Several studies have shown ILs as promising active pharmaceutical ingredients in the development of transdermal formulation [6,7,8,9]. ILs have large scale industrial applications in this field over the past few years. ILs can bypass the barrier properties of the outermost layer of the epidermis and diffuse intracellularly through mechanisms such as disruption and fluidization of cellular integrity, generation diffusion pathways and extraction of lipid components of the stratum corneum [10,11]. An IL is defined as an organic salt in its liquid state [12]. The stable liquid phase is maintained over a wide range of low to high temperature [13]. ILs can be classified into different categories based on their thermodynamic and physicochemical properties: e.g., high-temperature molten salt, network-forming IL, low-temperature molten salt, and room temperature IL. In this study, we focused on room temperature ILs with melting point below 100 °C but not necessarily above 0 °C. Room temperature ILs typically contain large organic cations with basic cyclic structure and/or quaternized nitrogen and/or phosphorus atoms with attached alkyl chains.

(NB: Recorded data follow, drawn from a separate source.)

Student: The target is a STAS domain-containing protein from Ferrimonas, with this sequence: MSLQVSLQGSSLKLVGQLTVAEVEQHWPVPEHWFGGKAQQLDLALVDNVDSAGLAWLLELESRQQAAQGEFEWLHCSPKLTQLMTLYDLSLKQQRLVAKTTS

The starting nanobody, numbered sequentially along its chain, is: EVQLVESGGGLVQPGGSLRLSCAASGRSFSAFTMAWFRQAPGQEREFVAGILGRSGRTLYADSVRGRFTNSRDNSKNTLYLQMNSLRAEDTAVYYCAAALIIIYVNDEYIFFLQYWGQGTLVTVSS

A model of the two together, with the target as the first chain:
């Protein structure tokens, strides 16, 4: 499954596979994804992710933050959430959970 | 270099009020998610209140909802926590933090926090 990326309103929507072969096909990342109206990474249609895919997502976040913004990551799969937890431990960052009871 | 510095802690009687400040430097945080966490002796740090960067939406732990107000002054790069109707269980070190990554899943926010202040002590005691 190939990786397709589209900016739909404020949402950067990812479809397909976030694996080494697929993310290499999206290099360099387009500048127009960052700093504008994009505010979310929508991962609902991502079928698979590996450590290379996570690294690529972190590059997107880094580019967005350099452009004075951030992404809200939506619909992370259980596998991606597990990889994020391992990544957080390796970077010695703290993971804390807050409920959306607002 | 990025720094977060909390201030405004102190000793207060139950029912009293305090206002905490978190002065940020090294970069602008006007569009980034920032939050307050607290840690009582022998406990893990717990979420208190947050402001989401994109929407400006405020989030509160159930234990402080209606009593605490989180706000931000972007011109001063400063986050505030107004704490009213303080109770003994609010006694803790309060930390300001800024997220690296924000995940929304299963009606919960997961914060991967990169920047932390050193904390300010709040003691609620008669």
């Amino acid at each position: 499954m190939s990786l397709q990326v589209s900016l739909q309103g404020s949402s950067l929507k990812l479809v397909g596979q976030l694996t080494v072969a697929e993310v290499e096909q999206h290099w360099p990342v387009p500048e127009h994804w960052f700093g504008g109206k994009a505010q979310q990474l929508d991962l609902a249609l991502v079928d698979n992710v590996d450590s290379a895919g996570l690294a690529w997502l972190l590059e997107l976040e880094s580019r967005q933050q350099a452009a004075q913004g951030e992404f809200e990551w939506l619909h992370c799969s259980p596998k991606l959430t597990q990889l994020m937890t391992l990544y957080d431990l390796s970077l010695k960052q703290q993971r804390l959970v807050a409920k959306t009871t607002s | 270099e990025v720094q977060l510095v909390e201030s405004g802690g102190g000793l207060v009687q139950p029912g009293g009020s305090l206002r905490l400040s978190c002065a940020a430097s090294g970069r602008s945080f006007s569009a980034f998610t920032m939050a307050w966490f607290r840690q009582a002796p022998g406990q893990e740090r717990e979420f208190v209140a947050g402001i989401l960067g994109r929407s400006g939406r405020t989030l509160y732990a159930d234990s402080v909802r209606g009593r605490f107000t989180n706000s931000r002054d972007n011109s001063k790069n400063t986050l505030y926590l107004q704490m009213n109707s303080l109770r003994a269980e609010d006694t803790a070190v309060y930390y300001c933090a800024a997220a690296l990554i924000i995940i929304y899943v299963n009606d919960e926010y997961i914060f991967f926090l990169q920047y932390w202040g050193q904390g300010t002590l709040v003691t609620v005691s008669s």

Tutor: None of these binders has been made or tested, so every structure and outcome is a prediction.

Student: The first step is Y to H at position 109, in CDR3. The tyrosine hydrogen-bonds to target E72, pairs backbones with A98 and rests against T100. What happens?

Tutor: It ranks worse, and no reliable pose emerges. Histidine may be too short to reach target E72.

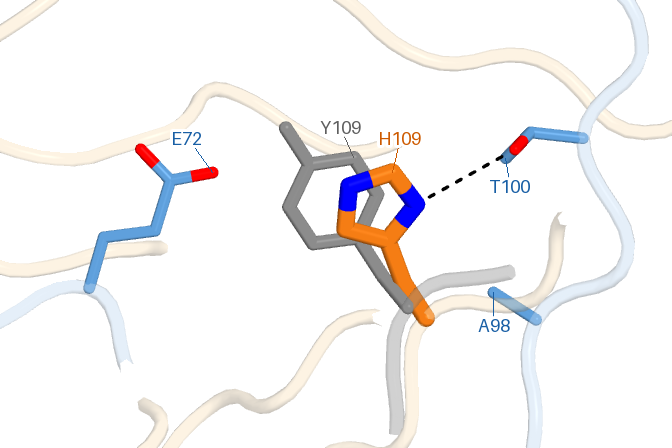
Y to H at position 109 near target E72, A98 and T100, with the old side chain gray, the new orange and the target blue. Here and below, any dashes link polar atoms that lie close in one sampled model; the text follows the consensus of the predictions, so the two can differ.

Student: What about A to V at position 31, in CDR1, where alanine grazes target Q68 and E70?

Similar to most other active pharmaceutical ingredients, DPZ exists in a solid crystalline form. The most obvious problem with crystalline form is polymorphism. Polymorphism can negatively affect solubility, and ultimately the absorption and bioavailability of the drug [9]. In this study, DPZ was solubilized with several counterions (dicarboxylic acid) in ethanol (the solvent) and eventually converted to ILs. The aim of this study was to create a room temperature IL of DPZ (DPZ solubilizing form) that can suppress crystal formation for a prolonged duration to facilitate the sustained release of DPZ from a transdermal patch.

DPZ free-base was purchased from Perrigo (Allegan, MI, USA). Adipic acid, glutaric acid, isophthalic acid, itaconic acid, phthalic acid, saccharic acid, sebacic acid, terephthalic acid, and α-ketoglutaric acid were purchased from Deajung Chemicals and Metals (Siheung, Korea). Fumaric acid was purchased from Sigma Aldrich (St. Louis, MO, USA). Azelaic acid and pimelic acid were purchased from Alfa Aesar (Haverhill, MA, USA). Maleic acid and malic acid were purchased from Junsei Chemicals (Tokyo, Japan). Succinic acid was purchased from Samchun Pure Chemicals (Gyeonggi, Korea).
Ethanol and polyethylene glycol (PEG) 400 was purchased from Samchun Chemicals (Gyeonggi, Korea). Tween 80 was purchased from TCI Chemicals (Tokyo, Japan). Water was purified using Milli-Q^® Reference water purification system (Merck Millipore, Alsace, France). DURO-TAK^® 87-2051, DURO-TAK^® 87-2074, and DURO-TAK^® 87-2196 were provided by Henkel (Dusseldorf, Germany). Chloroform-D (D, 99.8%) containing 0.05% v/v tetramethylsilane was obtained from Cambridge Isotope Laboratories (Andover, MA, USA).
Female SKH1 hairless mice for animal studies were purchased from YoungBio (Seongnam, Korea). The mice were housed in standard cages placed in a semi-specific pathogen-free facility at 19 ± 1 °C and 50 ± 5% relative humidity, under a 12-h light–dark cycle. The mice were allowed to access to food and water freely prior to the experiments. All experiments were approved by the Institutional Animal Care and Use Committee (IACUC) at Yonsei University, Seoul, Korea, and were performed according to the IACUC guidelines.